L'application des dichotomies emboitées a la classification avec des intervalles de probabilités
La décomposition binaire consiste à transformer un
problème de classification multiclasse en une série de
problèmes binaires plus simples. Cette technique peut
fournir cependant des estimations de probabilités conditionnelles
binaires inconsistantes entre elles. Les dichotomies
emboîtées, qui proposent une décomposition arborescente,
permettent d'éviter cet inconvénient. Cependant,
une mauvaise estimation des probabilités
dans l'arbre peut toujours biaiser les prédictions. Pour
remédier à ce problème, nous proposons de considérer
les dichotomies emboîtées avec des intervalles de probabilit
és.
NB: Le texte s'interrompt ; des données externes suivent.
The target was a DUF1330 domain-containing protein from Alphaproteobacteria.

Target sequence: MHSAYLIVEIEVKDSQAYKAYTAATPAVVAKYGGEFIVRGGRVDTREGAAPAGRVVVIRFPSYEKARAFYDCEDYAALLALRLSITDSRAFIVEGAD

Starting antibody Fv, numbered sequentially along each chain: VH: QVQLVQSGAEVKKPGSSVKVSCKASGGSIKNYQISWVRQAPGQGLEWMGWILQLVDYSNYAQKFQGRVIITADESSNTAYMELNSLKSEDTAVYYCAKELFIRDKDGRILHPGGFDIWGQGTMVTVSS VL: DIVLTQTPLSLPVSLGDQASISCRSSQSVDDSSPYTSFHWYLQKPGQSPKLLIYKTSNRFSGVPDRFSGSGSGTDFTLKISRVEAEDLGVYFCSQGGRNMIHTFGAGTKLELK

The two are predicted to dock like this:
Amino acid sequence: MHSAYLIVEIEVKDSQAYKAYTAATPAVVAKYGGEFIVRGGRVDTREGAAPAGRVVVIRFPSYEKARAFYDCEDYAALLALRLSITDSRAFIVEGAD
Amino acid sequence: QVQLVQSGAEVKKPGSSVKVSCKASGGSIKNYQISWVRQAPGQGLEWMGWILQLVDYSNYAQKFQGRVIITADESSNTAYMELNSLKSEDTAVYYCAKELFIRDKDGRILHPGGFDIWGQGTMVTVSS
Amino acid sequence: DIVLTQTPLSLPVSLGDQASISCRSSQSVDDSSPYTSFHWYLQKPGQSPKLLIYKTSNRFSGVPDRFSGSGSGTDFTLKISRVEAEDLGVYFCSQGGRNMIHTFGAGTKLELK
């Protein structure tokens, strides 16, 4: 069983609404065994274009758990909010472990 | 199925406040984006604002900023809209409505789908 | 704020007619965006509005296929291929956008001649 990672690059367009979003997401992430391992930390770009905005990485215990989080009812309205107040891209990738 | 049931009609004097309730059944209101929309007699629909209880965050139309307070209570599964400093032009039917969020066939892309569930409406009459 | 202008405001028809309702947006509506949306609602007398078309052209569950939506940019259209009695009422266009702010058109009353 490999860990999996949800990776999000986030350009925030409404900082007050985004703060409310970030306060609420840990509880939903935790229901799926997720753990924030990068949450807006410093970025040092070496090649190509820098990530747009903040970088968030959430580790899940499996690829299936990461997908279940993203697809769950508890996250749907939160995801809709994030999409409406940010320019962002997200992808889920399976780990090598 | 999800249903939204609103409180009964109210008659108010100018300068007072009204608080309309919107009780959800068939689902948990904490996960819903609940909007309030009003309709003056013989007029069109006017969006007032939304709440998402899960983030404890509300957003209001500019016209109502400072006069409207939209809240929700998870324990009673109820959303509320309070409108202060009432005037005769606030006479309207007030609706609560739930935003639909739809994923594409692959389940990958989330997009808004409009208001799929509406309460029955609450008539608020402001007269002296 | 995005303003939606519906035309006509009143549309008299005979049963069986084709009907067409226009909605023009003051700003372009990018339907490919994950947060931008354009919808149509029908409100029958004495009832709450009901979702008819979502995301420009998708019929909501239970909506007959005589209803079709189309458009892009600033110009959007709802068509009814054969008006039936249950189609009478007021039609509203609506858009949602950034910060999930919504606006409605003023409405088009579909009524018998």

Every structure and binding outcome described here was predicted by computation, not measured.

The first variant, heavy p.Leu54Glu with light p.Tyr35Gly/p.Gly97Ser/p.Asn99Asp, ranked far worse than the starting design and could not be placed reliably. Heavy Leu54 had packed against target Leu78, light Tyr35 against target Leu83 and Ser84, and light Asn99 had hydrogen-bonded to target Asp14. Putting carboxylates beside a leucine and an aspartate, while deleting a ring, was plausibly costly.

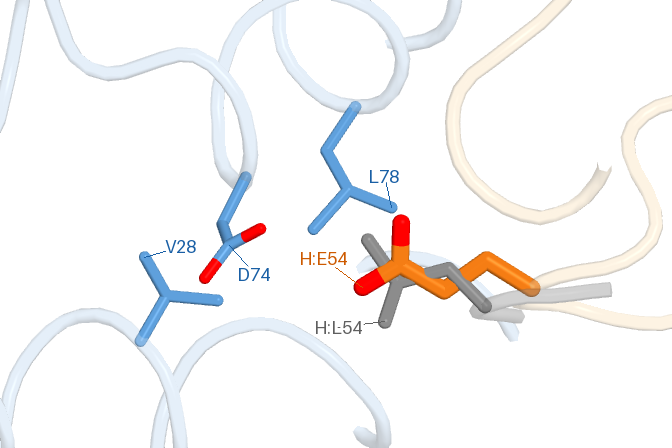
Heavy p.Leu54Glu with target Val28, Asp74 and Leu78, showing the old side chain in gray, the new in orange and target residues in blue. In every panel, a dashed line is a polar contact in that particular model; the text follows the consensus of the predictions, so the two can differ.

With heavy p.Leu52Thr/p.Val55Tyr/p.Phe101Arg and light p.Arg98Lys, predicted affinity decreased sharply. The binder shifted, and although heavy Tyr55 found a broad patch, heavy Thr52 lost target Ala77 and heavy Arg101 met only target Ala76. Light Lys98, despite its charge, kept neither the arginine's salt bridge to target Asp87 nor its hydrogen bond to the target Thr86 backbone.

Les expériences montrent que cette approche
a plusieurs avantages : inférences plus prudentes quand
peu d'information est disponible, et calcul avec des intervalles
de probabilités plus efficaces quand des fonctions
de coûts génériques sont considérées.
Binary decomposition techniques transform a multiclass
problem into several simpler binary problems. In
such techniques, a classical issue is to ensure the consistency
between the binary assessments of conditional
probabilities. Nested dichotomies, which consider treeshaped
decomposition, do not suffer from this issue. Yet,
a wrong probability estimate in the tree can strongly biase
the predictions. To overcome this issue, we consider in
this paper imprecise nested dichotomies, in which binary
probabilities become imprecise. We show in experiments
that the approach has many advantages : it provides cautious
inferences when only little information is available,
and allows to make efficient computations with imprecise
probabilities even when considering generic cost functions.